On présente souvent la crise écologique comme une limite à l’idéal de vie bonne. Or c’est une opportunité pour faire émerger un autre idéal. Le principe de « tout est lié » associé à la règle qui indique que le tout est supérieur à la partie, invite à revisiter la notion d’autonomie : pensée souvent comme indépendance et autosuffisance, elle fait disparaître la dimension relationnelle de la vie. La culture écologique la remet au centre, sans abandonner l’idéal d’autonomie mais en le redéfinissant : ce qui rend autonome n’est pas l’indépendance – le fait de ne pas dépendre de personne -, mais l’interdépendance, ou le fait d’avoir toujours quelque chose à donner et à recevoir d’autrui. Le principe de « tout est donné » conduit à interroger l’un des grands fondements de nos sociétés modernes, le droit de propriété. L’amélioration de la qualité de vie est toujours associée au fait de devenir propriétaire. Or il y a une autre manière de penser le partage, à partir de la gratuité. Il devient alors mise en commun et non simple redistribution des biens disponibles. Les biens ne nous appartiennent pas, ils nous ont été donnés pour construire la maison commune. Le principe de « tout est fragile » invite enfin à questionner ce qu’on entend par sécurité. Trop vite associée au contrôle pour réduire au maximum l’imprévu, la sécurité acquiert dans Laudato Si’ une autre signification. Parce que la fragilité y est perçue comme la promesse d’un nouveau possible, la sécurité consiste à créer les conditions pour bien accueillir l’inattendu. Elle se situe alors du côté de la dé-maîtrise qui permet au radicalement nouveau d’émerger.

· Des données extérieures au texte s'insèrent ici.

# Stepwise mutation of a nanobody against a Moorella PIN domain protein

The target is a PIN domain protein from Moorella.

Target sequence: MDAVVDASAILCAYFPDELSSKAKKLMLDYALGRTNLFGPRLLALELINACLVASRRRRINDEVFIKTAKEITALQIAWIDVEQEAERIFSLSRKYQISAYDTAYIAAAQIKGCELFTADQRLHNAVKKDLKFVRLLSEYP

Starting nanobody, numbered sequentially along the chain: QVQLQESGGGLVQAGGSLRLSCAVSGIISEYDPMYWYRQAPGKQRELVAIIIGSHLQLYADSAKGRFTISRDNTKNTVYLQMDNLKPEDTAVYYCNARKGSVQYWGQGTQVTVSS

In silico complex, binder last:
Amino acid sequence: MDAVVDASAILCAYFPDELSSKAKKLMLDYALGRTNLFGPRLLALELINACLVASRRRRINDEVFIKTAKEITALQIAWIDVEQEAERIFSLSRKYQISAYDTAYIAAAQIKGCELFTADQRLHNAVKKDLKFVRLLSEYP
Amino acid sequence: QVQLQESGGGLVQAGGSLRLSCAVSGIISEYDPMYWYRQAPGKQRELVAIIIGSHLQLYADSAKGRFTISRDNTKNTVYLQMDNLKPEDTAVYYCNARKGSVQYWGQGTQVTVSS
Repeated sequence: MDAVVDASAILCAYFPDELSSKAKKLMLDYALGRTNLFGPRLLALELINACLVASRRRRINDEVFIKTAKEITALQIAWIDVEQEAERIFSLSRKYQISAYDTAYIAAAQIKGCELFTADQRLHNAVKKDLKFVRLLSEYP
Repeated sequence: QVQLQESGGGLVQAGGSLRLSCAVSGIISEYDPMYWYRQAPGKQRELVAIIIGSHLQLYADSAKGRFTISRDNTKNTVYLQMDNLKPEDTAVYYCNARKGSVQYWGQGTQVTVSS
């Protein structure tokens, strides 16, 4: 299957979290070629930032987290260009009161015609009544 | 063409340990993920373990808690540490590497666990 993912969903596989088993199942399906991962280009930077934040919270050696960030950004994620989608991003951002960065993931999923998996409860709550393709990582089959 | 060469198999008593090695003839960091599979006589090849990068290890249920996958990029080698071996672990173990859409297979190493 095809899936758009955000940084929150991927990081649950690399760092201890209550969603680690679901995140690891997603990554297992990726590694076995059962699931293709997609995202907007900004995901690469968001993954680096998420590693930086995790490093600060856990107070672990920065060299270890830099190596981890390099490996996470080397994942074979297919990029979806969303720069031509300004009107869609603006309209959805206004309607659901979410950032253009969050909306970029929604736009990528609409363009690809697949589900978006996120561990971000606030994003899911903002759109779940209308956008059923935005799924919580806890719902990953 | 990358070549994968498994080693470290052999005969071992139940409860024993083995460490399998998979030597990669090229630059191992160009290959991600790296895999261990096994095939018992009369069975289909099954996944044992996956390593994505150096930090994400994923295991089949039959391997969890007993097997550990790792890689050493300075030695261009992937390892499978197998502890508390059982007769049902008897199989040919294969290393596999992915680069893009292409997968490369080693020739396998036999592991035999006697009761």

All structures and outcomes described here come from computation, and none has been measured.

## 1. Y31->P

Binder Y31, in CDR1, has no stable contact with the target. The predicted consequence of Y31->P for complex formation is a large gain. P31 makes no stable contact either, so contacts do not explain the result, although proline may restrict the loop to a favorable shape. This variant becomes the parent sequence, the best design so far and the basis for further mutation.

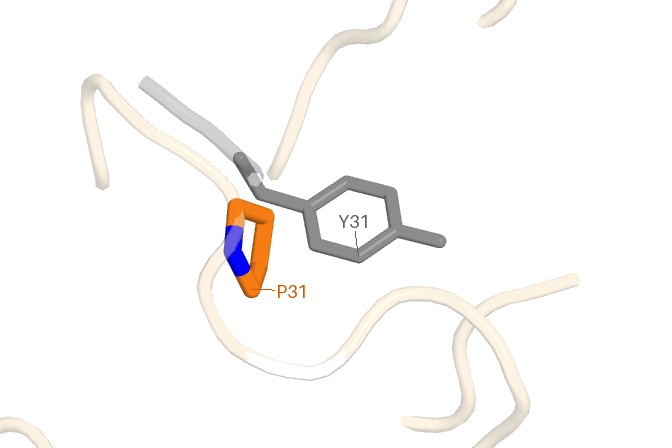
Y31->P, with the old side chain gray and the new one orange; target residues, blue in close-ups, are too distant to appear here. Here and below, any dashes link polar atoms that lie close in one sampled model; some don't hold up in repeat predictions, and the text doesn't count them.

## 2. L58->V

Une autre manière de vivre ensemble

Les germes de la nouvelle culture écologique existent déjà et s’articulent autour de trois nouveaux imaginaires.

L’autonomie pensée comme interdépendance nous invite à interroger nos choix de consommation et d’épargne. Aujourd’hui les produits bio, le commerce équitable et la finance solidaire nous donnent la possibilité de faire des choix qui ont un impact positif sur la nature et sur autrui : sans renoncer à la satisfaction individuelle au profit du collectif, il est possible d’articuler l’intérêt des autres êtres vivants avec le mien. La prospérité comme gratuité. Imaginer la vie bonne en termes de gratuité et non de propriété, incite à penser de nouvelles manières de faire du commun. Ainsi, « l’économie de fonctionnalité » traduit un rapport aux biens qui privilégie leur usage ou  fonction et non leur appropriation, tels les vélos publics utilisés par différentes personnes sur un même territoire. Cette symbiose au niveau des biens en suppose une autre au niveau des rapports entre les humains : recycler et mutualiser implique de se situer face à autrui en complémentarité plutôt qu’en concurrence. La sécurité comme accueil de l’inattendu. Une manière concrète de passer de la maîtrise à l’accueil de l’inattendu est celle de la mutualisation. Par exemple la location d’outils de bricolage permet qu’un même outil soit utilisé par différentes personnes. Mettre en commun des biens revient à initier un processus dont on ne connaît pas l’issue car elle relève du collectif plutôt que de la maîtrise de chaque individu qui participe. Le temps est ainsi privilégié par rapport à l’espace.